YOUR INSTRUCTIONS — When you copy the entries, match them exactly and omit the pictures.

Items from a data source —
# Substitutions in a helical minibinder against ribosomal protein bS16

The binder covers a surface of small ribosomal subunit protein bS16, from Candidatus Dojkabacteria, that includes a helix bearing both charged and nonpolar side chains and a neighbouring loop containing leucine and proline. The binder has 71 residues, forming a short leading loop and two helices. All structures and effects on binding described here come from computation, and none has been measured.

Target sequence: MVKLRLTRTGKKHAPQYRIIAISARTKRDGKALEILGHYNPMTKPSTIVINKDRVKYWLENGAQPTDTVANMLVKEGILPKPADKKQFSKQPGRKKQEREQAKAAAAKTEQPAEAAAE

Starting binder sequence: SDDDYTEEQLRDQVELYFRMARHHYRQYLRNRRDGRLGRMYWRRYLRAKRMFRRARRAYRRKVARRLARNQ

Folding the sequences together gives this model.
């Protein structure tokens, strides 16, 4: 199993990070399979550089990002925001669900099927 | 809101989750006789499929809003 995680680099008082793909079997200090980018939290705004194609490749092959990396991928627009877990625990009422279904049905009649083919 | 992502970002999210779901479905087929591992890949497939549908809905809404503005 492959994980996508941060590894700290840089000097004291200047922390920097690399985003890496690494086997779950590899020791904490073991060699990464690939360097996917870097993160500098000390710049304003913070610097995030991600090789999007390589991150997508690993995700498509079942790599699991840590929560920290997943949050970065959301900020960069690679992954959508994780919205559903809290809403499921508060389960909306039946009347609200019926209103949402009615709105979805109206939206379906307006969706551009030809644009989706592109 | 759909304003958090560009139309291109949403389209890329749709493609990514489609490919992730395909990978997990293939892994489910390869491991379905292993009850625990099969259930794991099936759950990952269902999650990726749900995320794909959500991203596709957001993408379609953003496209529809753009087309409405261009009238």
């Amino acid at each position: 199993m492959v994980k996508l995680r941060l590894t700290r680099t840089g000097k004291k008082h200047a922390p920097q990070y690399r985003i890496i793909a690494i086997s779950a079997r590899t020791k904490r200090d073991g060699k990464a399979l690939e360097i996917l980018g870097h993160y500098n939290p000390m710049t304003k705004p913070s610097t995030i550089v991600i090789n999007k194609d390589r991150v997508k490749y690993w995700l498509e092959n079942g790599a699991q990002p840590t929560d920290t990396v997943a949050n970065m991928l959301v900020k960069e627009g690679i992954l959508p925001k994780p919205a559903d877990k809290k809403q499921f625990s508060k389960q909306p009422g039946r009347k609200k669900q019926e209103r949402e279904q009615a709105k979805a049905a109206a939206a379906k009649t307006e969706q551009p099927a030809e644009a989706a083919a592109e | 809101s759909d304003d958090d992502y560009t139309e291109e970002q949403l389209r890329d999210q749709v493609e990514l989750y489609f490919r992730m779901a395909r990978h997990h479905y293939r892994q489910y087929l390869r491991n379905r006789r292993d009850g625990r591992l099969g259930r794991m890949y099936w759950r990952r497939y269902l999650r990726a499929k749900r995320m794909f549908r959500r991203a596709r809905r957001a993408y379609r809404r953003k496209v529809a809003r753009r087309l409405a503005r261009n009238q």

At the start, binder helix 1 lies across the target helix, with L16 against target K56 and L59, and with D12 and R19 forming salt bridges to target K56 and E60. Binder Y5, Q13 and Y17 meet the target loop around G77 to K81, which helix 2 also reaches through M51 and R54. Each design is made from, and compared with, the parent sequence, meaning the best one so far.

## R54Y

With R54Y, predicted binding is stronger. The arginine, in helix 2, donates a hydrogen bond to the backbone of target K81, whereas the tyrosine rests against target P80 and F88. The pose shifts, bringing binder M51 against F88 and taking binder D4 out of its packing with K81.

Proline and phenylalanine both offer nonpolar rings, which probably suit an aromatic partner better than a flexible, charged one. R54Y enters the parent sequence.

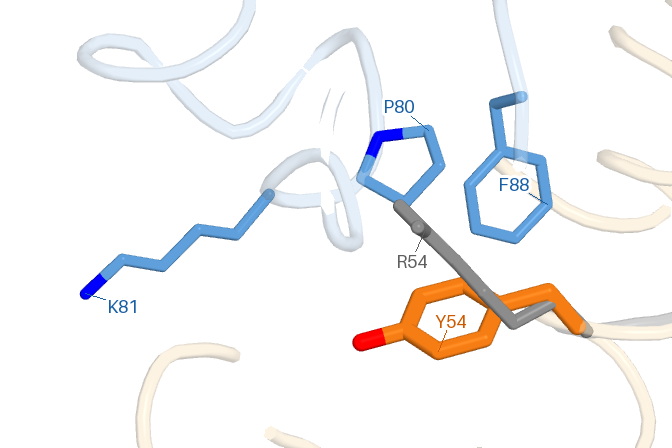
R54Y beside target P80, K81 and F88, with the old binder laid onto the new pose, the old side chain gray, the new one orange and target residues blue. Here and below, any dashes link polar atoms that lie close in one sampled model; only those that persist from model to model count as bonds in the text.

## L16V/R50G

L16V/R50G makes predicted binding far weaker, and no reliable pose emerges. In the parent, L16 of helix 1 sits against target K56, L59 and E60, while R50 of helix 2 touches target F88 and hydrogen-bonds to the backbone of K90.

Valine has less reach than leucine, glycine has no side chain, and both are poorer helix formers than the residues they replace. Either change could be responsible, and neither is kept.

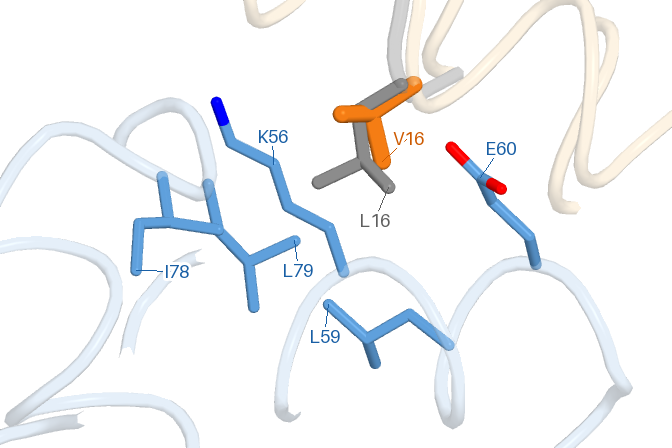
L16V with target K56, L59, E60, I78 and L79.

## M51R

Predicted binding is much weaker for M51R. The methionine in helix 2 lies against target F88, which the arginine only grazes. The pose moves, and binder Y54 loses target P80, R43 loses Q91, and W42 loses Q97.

TASK ANSWER —
# Substitutions in a helical minibinder against ribosomal protein bS16

The binder covers a surface of small ribosomal subunit protein bS16, from Candidatus Dojkabacteria, that includes a helix bearing both charged and nonpolar side chains and a neighbouring loop containing leucine and proline. The binder has 71 residues, forming a short leading loop and two helices. All structures and effects on binding described here come from computation, and none has been measured.

Target sequence: MVKLRLTRTGKKHAPQYRIIAISARTKRDGKALEILGHYNPMTKPSTIVINKDRVKYWLENGAQPTDTVANMLVKEGILPKPADKKQFSKQPGRKKQEREQAKAAAAKTEQPAEAAAE

Starting binder sequence: SDDDYTEEQLRDQVELYFRMARHHYRQYLRNRRDGRLGRMYWRRYLRAKRMFRRARRAYRRKVARRLARNQ

Folding the sequences together gives this model.
């Protein structure tokens, strides 16, 4: 199993990070399979550089990002925001669900099927 | 809101989750006789499929809003 995680680099008082793909079997200090980018939290705004194609490749092959990396991928627009877990625990009422279904049905009649083919 | 992502970002999210779901479905087929591992890949497939549908809905809404503005 492959994980996508941060590894700290840089000097004291200047922390920097690399985003890496690494086997779950590899020791904490073991060699990464690939360097996917870097993160500098000390710049304003913070610097995030991600090789999007390589991150997508690993995700498509079942790599699991840590929560920290997943949050970065959301900020960069690679992954959508994780919205559903809290809403499921508060389960909306039946009347609200019926209103949402009615709105979805109206939206379906307006969706551009030809644009989706592109 | 759909304003958090560009139309291109949403389209890329749709493609990514489609490919992730395909990978997990293939892994489910390869491991379905292993009850625990099969259930794991099936759950990952269902999650990726749900995320794909959500991203596709957001993408379609953003496209529809753009087309409405261009009238």
């Amino acid at each position: 199993m492959v994980k996508l995680r941060l590894t700290r680099t840089g000097k004291k008082h200047a922390p920097q990070y690399r985003i890496i793909a690494i086997s779950a079997r590899t020791k904490r200090d073991g060699k990464a399979l690939e360097i996917l980018g870097h993160y500098n939290p000390m710049t304003k705004p913070s610097t995030i550089v991600i090789n999007k194609d390589r991150v997508k490749y690993w995700l498509e092959n079942g790599a699991q990002p840590t929560d920290t990396v997943a949050n970065m991928l959301v900020k960069e627009g690679i992954l959508p925001k994780p919205a559903d877990k809290k809403q499921f625990s508060k389960q909306p009422g039946r009347k609200k669900q019926e209103r949402e279904q009615a709105k979805a049905a109206a939206a379906k009649t307006e969706q551009p099927a030809e644009a989706a083919a592109e | 809101s759909d304003d958090d992502y560009t139309e291109e970002q949403l389209r890329d999210q749709v493609e990514l989750y489609f490919r992730m779901a395909r990978h997990h479905y293939r892994q489910y087929l390869r491991n379905r006789r292993d009850g625990r591992l099969g259930r794991m890949y099936w759950r990952r497939y269902l999650r990726a499929k749900r995320m794909f549908r959500r991203a596709r809905r957001a993408y379609r809404r953003k496209v529809a809003r753009r087309l409405a503005r261009n009238q």

At the start, binder helix 1 lies across the target helix, with L16 against target K56 and L59, and with D12 and R19 forming salt bridges to target K56 and E60. Binder Y5, Q13 and Y17 meet the target loop around G77 to K81, which helix 2 also reaches through M51 and R54. Each design is made from, and compared with, the parent sequence, meaning the best one so far.

## R54Y

With R54Y, predicted binding is stronger. The arginine, in helix 2, donates a hydrogen bond to the backbone of target K81, whereas the tyrosine rests against target P80 and F88. The pose shifts, bringing binder M51 against F88 and taking binder D4 out of its packing with K81.

Proline and phenylalanine both offer nonpolar rings, which probably suit an aromatic partner better than a flexible, charged one. R54Y enters the parent sequence.

R54Y beside target P80, K81 and F88, with the old binder laid onto the new pose, the old side chain gray, the new one orange and target residues blue. Here and below, any dashes link polar atoms that lie close in one sampled model; only those that persist from model to model count as bonds in the text.

## L16V/R50G

L16V/R50G makes predicted binding far weaker, and no reliable pose emerges. In the parent, L16 of helix 1 sits against target K56, L59 and E60, while R50 of helix 2 touches target F88 and hydrogen-bonds to the backbone of K90.

Valine has less reach than leucine, glycine has no side chain, and both are poorer helix formers than the residues they replace. Either change could be responsible, and neither is kept.

L16V with target K56, L59, E60, I78 and L79.

## M51R

Predicted binding is much weaker for M51R. The methionine in helix 2 lies against target F88, which the arginine only grazes. The pose moves, and binder Y54 loses target P80, R43 loses Q91, and W42 loses Q97.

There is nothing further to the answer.